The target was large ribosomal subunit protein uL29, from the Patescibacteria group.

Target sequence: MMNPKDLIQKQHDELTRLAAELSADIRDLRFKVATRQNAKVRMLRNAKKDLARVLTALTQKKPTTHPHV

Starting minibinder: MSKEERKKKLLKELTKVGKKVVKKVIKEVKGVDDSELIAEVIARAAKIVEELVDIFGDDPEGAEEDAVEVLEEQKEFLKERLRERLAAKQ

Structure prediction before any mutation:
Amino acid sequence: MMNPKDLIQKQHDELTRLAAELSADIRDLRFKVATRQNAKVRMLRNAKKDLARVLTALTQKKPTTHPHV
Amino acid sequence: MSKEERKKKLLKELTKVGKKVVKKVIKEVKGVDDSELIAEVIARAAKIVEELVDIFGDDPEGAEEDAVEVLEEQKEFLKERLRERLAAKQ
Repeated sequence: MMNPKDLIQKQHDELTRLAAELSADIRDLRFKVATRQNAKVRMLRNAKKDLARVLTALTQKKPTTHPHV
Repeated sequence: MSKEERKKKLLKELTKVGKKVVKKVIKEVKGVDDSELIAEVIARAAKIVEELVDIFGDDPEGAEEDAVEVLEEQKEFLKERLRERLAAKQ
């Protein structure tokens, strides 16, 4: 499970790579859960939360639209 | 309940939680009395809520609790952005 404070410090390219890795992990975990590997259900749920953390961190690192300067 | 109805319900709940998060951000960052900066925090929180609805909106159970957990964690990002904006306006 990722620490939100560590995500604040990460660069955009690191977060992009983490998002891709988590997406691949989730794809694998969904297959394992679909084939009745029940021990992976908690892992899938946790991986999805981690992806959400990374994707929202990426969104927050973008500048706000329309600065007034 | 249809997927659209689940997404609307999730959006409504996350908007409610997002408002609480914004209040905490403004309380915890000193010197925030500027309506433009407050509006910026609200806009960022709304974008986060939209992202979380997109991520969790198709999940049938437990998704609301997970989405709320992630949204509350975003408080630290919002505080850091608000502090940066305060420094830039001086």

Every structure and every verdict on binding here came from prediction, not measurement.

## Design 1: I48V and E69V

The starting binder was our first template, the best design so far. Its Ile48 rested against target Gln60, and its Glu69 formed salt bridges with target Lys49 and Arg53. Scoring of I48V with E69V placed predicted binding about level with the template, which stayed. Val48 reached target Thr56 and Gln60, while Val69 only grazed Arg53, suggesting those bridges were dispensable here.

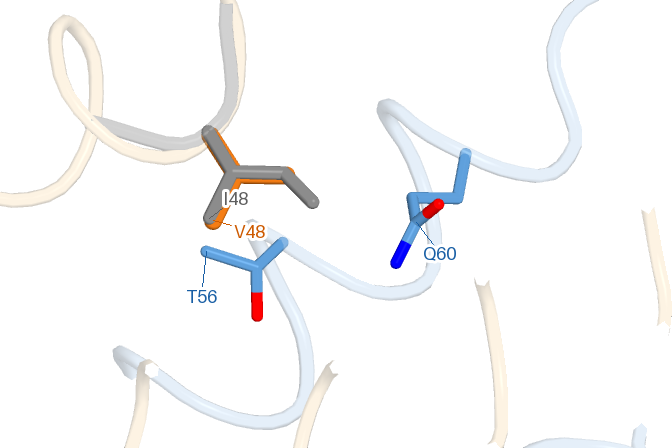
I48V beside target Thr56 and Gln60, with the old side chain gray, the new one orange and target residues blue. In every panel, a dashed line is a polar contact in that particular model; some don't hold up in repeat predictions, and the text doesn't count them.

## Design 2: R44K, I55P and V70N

◆ **TASK STATEMENT**: Once you have checked every line of the material above, return the ones that hold the string "sequence".

◆ **RESULT FOR THIS TASK**:
Target sequence: MMNPKDLIQKQHDELTRLAAELSADIRDLRFKVATRQNAKVRMLRNAKKDLARVLTALTQKKPTTHPHV
Amino acid sequence: MMNPKDLIQKQHDELTRLAAELSADIRDLRFKVATRQNAKVRMLRNAKKDLARVLTALTQKKPTTHPHV
Amino acid sequence: MSKEERKKKLLKELTKVGKKVVKKVIKEVKGVDDSELIAEVIARAAKIVEELVDIFGDDPEGAEEDAVEVLEEQKEFLKERLRERLAAKQ
Repeated sequence: MMNPKDLIQKQHDELTRLAAELSADIRDLRFKVATRQNAKVRMLRNAKKDLARVLTALTQKKPTTHPHV
Repeated sequence: MSKEERKKKLLKELTKVGKKVVKKVIKEVKGVDDSELIAEVIARAAKIVEELVDIFGDDPEGAEEDAVEVLEEQKEFLKERLRERLAAKQ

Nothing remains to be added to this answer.